Dogged by a widening scheduling scandal that first came to light in Phoenix but has now reportedly spread to at least six other VA facilities, Veterans Affairs Secretary Eric Shinseki rebuffed calls for his resignation in Congress this week. He boldly informed a Senate panel, “I intend to continue this mission until I have satisfied [my] goal or I’m told by the commander in chief that my time has been served.” He did, however, say that he’s “mad as hell” about the allegations, so we’ll see if that translates into positive action.
> Update: VA Under Secretary for Health Dr. Robert Petzel was fired Friday, forced to resign before his coming retirement. His head is the first to roll in this widening scandal.
As one of Obama’s original appointees, Shinseki has overseen the VA since before its 14-day wait-list metric for patients was established three years ago. The metric determined that a patient should be seen no more than two weeks from his or her initial call, but the two-week goal has been ignored by a growing number of VA facilities. In fact, a VA office in Gainsville, Florida, was just found to have a secret wait list full of 200 veterans.
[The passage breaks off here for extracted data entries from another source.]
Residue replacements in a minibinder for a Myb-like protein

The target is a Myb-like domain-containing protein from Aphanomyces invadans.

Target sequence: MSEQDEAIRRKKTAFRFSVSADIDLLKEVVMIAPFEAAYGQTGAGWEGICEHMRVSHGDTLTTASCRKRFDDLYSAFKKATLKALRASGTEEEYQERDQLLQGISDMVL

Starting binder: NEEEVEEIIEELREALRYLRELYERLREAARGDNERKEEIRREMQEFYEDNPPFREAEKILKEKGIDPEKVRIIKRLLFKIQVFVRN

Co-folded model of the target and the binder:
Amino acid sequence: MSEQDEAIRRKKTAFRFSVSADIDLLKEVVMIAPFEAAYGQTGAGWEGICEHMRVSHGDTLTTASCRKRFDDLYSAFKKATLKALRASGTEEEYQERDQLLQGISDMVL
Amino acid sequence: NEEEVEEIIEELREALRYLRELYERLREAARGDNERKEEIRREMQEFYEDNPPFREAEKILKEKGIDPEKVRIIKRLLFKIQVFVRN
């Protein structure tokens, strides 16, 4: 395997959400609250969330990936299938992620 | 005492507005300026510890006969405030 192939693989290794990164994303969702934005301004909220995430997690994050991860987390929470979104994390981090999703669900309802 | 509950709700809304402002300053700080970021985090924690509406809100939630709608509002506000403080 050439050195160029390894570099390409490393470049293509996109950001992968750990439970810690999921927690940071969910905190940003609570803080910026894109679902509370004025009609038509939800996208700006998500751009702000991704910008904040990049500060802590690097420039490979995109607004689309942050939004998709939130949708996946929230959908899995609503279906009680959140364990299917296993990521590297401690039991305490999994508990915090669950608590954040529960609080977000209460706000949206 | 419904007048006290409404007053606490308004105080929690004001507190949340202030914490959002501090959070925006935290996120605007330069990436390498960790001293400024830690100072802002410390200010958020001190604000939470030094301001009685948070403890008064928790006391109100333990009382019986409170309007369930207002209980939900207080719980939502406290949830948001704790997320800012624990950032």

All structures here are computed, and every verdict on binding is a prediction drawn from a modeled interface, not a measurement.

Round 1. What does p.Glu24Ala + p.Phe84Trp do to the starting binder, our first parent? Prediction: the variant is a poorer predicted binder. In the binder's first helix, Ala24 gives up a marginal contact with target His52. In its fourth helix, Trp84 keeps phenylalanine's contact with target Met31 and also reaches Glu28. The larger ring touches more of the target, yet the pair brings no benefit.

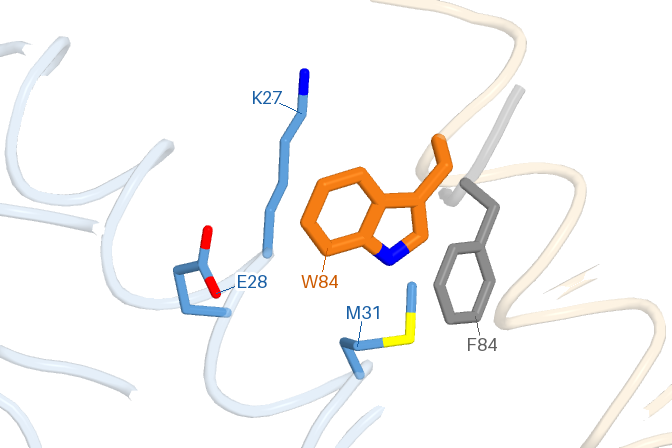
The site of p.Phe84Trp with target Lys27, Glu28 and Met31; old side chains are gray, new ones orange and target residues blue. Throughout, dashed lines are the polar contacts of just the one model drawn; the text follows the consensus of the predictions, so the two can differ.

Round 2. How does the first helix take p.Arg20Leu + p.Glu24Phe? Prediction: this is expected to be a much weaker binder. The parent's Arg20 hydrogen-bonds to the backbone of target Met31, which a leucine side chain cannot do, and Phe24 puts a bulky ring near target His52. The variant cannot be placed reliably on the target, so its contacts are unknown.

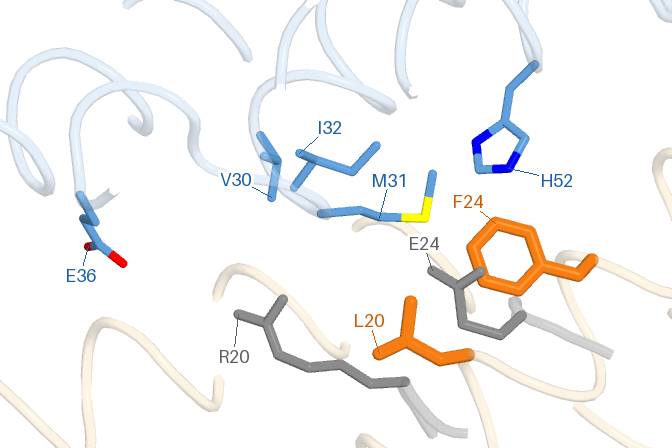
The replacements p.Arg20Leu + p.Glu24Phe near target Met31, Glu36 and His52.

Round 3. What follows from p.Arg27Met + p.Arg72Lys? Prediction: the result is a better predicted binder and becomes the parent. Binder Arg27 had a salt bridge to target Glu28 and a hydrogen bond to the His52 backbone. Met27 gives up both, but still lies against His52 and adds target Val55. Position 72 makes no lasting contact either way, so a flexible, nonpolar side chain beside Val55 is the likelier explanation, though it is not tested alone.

Also troubling are the harmful cost-cutting measures allegedly being implemented on Shinseki’s watch. A whistleblower who formerly worked for a newly created Texas VA center found problems with the new facility’s HVAC system and backup generator that endangered a sterile surgical environment, but more disturbing still was a course of care that called for three positive fecal screenings before allowing for a colonoscopy. Dr. Richard Krugman, the whistleblower, says such delays can cost lives, because, “By the time that you do the colonoscopies on these patients, you went from a stage 1 to a stage 4 [colorectal cancer], which is basically inoperable.” Patients would then perhaps die at home or in a private hospital, off the VA records.
Krugman says the same Texas facility deleted 1,800 orders for service to eliminate a backlog and pass an inspection. Evidently, he blew the whistle on one too many things, however, as he was put on administrative leave before being fired in 2012.
Shinseki’s agency obviously has its hands full with this investigation, so Barack Obama has enlisted Deputy Chief of Staff Rob Nabors to assist the probe. Shinseki welcomed Nabors as “a fresh set of eyes.” As its mission, the VA sets 230,000 appointments a day and faces pressure from both ends: Vietnam-era veterans who are now facing the ailments of old age as they reach their sixties and seventies, coupled with the needs of younger veterans returning from Afghanistan and Iraq.
As we’ve said before, the problems that plague the VA are surely a harbinger of things to come for the overall health care system under ObamaCare. Its big problem is how to fund care for older and sicker people with few younger and healthier individuals willing to pay a higher premium. But the failures at the VA are practically inherent to any bureaucracy – ineptitude, indifference and self-protection are baked into the cake. It sure would be helpful if a “fresh set of eyes” also looked at the current American health care system.